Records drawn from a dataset
____

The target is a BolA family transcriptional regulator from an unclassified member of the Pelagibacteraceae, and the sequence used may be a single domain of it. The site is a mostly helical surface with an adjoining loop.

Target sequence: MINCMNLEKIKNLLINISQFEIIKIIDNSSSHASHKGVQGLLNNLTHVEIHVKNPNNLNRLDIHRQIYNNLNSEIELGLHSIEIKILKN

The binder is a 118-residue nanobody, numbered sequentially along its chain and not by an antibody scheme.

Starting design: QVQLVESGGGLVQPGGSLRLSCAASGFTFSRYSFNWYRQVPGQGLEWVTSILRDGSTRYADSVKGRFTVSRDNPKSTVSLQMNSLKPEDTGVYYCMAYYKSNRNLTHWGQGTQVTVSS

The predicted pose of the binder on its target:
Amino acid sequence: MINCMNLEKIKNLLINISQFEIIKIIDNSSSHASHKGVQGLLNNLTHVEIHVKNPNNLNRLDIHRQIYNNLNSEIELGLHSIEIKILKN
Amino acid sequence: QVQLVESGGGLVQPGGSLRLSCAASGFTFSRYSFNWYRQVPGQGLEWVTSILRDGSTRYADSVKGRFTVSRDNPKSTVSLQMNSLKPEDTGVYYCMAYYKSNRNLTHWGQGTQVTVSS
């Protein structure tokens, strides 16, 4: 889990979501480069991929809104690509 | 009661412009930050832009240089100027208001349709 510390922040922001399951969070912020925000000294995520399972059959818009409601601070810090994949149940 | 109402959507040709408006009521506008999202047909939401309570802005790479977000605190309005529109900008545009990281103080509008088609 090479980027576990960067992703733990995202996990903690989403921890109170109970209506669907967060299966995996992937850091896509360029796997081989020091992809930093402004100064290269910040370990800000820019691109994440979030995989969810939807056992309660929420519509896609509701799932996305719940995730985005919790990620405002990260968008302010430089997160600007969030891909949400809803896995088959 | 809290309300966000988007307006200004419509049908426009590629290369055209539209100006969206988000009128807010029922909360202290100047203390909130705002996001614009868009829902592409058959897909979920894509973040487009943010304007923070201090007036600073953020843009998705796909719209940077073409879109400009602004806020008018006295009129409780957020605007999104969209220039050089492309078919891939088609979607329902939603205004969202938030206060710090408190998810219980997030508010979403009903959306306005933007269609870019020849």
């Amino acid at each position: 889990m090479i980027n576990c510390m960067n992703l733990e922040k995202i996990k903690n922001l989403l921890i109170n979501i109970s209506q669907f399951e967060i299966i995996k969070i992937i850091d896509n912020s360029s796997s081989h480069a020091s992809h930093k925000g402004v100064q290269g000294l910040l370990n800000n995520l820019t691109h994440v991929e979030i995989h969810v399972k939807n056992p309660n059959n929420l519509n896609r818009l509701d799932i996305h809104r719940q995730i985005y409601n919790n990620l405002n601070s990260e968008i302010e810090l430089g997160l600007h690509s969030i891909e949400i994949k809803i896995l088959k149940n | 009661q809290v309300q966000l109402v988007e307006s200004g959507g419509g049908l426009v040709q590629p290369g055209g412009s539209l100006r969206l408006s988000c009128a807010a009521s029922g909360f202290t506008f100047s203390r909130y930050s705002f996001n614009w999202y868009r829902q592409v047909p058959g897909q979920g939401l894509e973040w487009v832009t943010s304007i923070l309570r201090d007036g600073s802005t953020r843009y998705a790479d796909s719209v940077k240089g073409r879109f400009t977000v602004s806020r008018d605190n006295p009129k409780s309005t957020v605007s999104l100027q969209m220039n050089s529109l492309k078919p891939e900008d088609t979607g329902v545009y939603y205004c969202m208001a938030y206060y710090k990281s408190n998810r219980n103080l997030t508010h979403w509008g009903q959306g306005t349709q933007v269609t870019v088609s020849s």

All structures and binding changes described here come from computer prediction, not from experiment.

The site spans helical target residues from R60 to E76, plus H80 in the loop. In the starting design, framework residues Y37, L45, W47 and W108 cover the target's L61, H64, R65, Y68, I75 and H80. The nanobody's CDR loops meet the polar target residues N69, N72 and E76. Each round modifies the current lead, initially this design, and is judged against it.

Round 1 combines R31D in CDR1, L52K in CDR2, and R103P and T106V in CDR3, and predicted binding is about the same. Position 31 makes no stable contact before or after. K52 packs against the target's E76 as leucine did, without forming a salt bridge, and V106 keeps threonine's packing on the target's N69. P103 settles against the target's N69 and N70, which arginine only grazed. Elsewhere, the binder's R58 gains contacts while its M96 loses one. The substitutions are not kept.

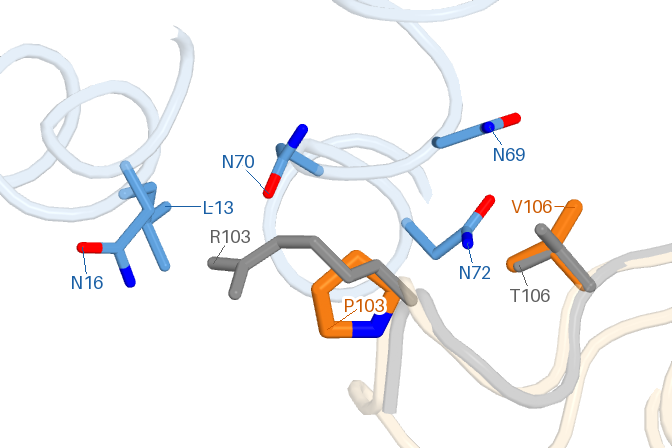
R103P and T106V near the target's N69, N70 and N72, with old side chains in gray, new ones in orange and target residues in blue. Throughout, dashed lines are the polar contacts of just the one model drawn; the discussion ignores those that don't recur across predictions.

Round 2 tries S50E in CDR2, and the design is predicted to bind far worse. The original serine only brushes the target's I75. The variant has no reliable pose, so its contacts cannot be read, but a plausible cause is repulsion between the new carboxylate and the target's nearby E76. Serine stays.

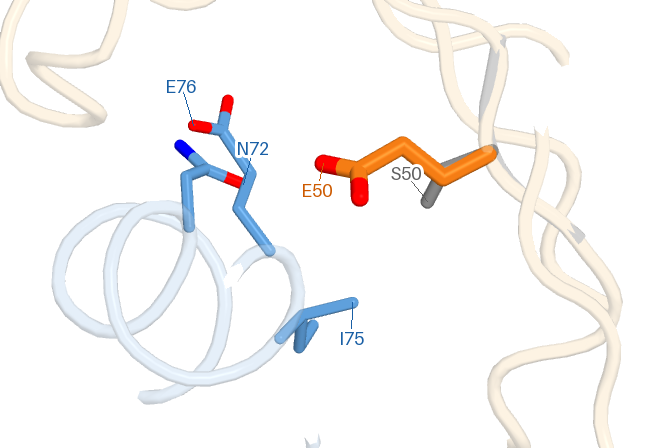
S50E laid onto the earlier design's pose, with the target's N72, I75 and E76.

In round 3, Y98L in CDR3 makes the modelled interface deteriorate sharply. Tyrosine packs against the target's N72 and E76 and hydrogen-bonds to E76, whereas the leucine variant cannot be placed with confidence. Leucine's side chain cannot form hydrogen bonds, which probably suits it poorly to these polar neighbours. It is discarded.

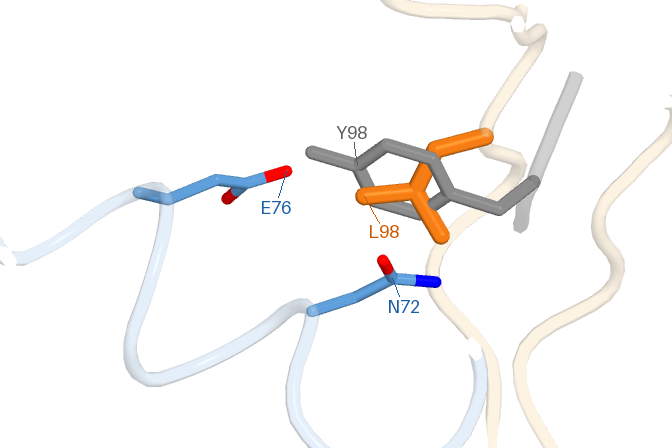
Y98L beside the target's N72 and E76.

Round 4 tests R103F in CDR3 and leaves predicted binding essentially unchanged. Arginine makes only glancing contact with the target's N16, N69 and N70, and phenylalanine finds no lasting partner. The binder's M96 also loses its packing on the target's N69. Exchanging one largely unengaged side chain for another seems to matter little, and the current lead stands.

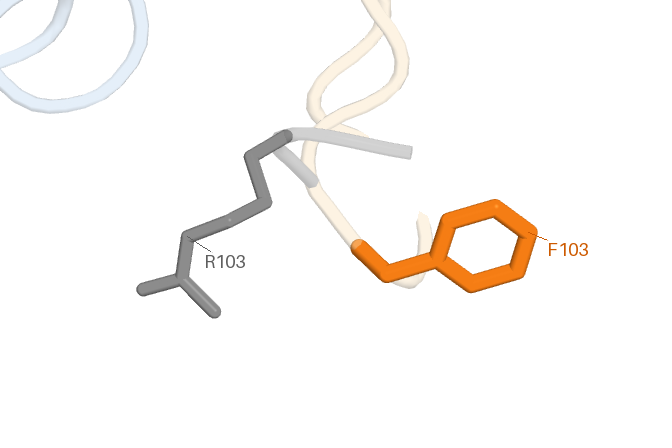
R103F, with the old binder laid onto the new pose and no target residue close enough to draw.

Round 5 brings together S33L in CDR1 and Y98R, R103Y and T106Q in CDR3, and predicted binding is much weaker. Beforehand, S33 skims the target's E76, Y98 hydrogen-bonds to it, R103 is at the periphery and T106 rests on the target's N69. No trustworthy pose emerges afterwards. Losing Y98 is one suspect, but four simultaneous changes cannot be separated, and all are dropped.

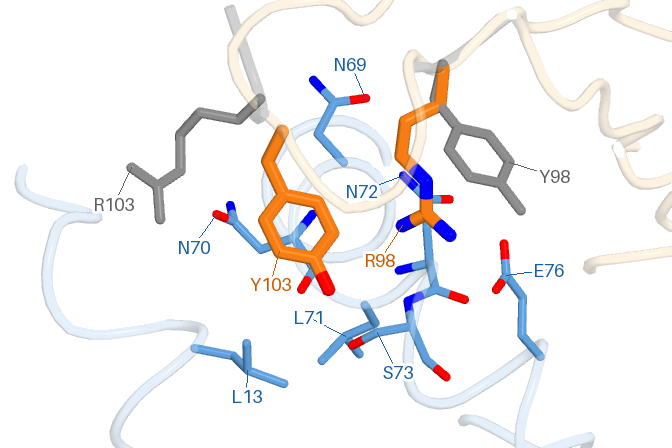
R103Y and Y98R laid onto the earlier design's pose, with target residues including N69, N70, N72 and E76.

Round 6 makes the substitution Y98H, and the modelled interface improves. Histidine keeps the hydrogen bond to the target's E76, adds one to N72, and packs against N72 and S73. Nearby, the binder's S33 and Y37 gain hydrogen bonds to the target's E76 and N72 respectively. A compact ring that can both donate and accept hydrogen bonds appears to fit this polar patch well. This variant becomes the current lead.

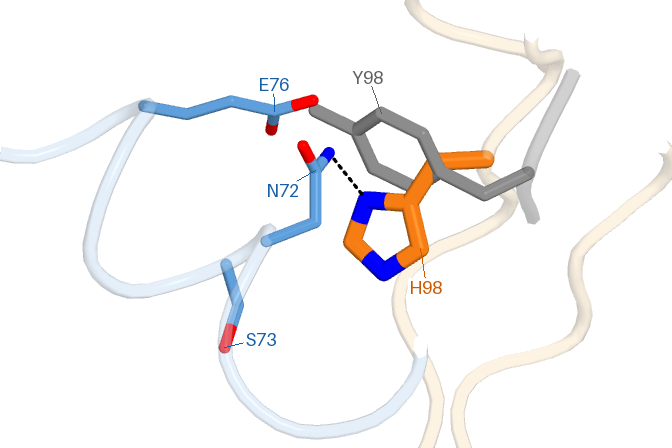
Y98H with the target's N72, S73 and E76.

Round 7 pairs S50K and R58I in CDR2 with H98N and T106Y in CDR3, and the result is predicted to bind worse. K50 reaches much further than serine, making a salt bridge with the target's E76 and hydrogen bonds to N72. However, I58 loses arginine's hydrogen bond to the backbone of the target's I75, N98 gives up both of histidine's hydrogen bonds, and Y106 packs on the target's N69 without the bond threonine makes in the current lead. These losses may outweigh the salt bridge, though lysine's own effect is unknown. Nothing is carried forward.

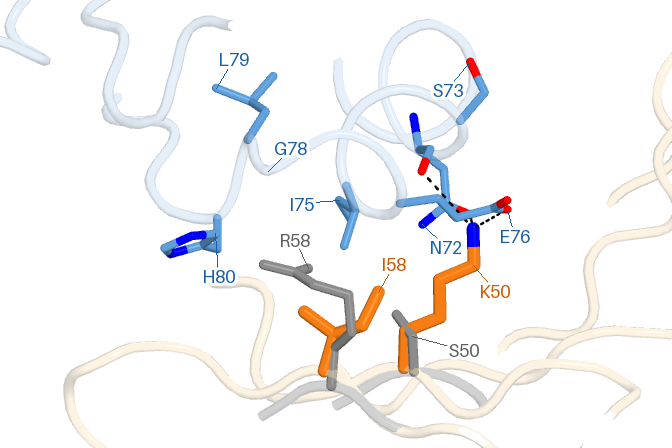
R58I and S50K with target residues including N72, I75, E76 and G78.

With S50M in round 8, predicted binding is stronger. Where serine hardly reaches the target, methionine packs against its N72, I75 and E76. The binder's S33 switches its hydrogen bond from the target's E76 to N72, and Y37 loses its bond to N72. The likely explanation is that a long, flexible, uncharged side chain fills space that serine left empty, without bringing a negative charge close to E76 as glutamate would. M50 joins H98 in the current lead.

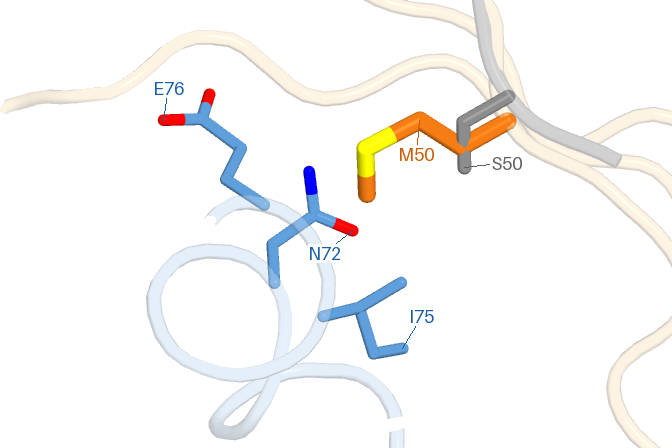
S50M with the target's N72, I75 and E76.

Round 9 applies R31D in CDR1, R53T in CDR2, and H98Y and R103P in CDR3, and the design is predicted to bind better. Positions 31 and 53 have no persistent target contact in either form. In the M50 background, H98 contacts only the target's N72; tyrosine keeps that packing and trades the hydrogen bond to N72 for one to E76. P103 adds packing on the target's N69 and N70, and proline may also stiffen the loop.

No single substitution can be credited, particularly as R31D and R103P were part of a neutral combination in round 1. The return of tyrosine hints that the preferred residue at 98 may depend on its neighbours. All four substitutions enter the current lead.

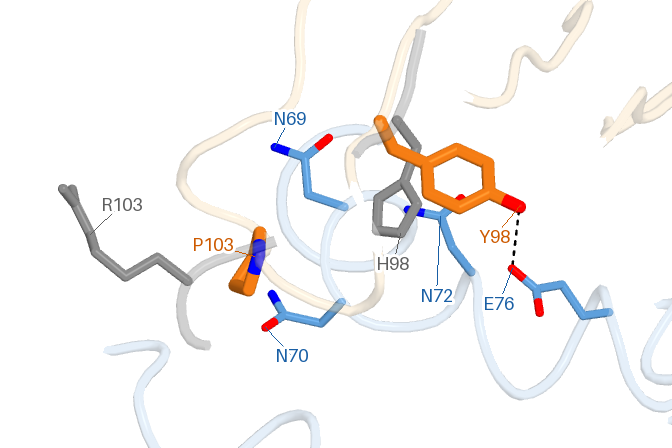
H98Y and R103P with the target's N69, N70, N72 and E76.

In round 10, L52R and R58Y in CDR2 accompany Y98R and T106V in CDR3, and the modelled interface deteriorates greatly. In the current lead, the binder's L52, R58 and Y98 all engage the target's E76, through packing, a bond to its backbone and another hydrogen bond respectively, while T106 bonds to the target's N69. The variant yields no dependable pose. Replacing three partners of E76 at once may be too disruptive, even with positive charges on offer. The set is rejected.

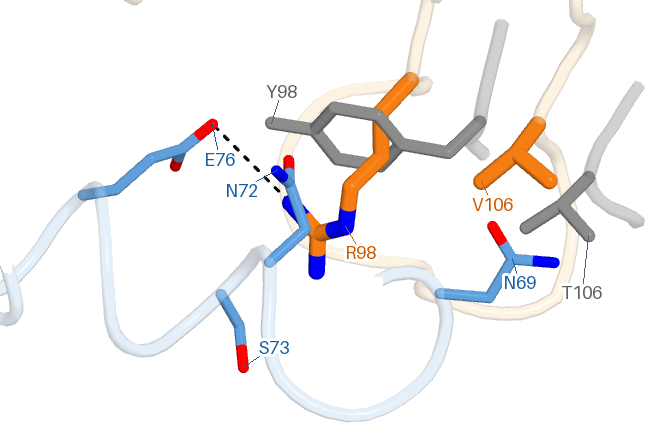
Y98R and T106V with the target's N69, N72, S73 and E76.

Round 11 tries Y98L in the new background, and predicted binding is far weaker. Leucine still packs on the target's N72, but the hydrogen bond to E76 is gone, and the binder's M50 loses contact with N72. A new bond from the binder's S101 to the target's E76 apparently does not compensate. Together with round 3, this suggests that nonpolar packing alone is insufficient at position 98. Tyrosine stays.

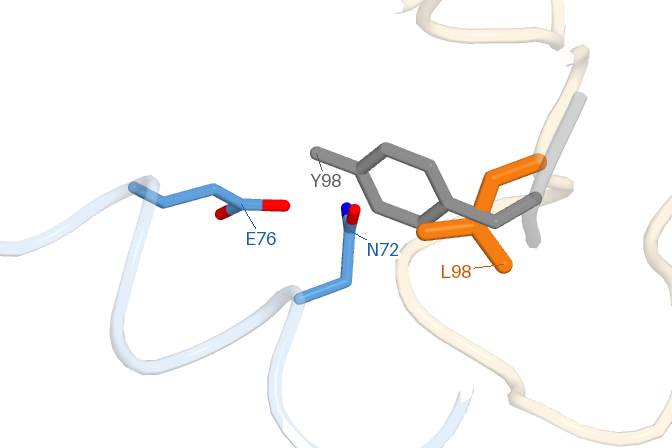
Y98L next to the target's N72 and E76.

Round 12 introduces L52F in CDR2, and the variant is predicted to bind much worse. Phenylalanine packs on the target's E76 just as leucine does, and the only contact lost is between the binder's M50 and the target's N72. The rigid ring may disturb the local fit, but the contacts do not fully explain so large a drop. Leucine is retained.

____

* [PROBLEM DESCRIPTION]: Beginning at the line with "The binder is" and ending at the line with "structure tokens, strides", reproduce each line of the data above exactly, and add no other lines.

* [EXERCISE SOLUTION]:
The binder is a 118-residue nanobody, numbered sequentially along its chain and not by an antibody scheme.

Starting design: QVQLVESGGGLVQPGGSLRLSCAASGFTFSRYSFNWYRQVPGQGLEWVTSILRDGSTRYADSVKGRFTVSRDNPKSTVSLQMNSLKPEDTGVYYCMAYYKSNRNLTHWGQGTQVTVSS

The predicted pose of the binder on its target:
Amino acid sequence: MINCMNLEKIKNLLINISQFEIIKIIDNSSSHASHKGVQGLLNNLTHVEIHVKNPNNLNRLDIHRQIYNNLNSEIELGLHSIEIKILKN
Amino acid sequence: QVQLVESGGGLVQPGGSLRLSCAASGFTFSRYSFNWYRQVPGQGLEWVTSILRDGSTRYADSVKGRFTVSRDNPKSTVSLQMNSLKPEDTGVYYCMAYYKSNRNLTHWGQGTQVTVSS
């Protein structure tokens, strides 16, 4: 889990979501480069991929809104690509 | 009661412009930050832009240089100027208001349709 510390922040922001399951969070912020925000000294995520399972059959818009409601601070810090994949149940 | 109402959507040709408006009521506008999202047909939401309570802005790479977000605190309005529109900008545009990281103080509008088609 090479980027576990960067992703733990995202996990903690989403921890109170109970209506669907967060299966995996992937850091896509360029796997081989020091992809930093402004100064290269910040370990800000820019691109994440979030995989969810939807056992309660929420519509896609509701799932996305719940995730985005919790990620405002990260968008302010430089997160600007969030891909949400809803896995088959 | 809290309300966000988007307006200004419509049908426009590629290369055209539209100006969206988000009128807010029922909360202290100047203390909130705002996001614009868009829902592409058959897909979920894509973040487009943010304007923070201090007036600073953020843009998705796909719209940077073409879109400009602004806020008018006295009129409780957020605007999104969209220039050089492309078919891939088609979607329902939603205004969202938030206060710090408190998810219980997030508010979403009903959306306005933007269609870019020849």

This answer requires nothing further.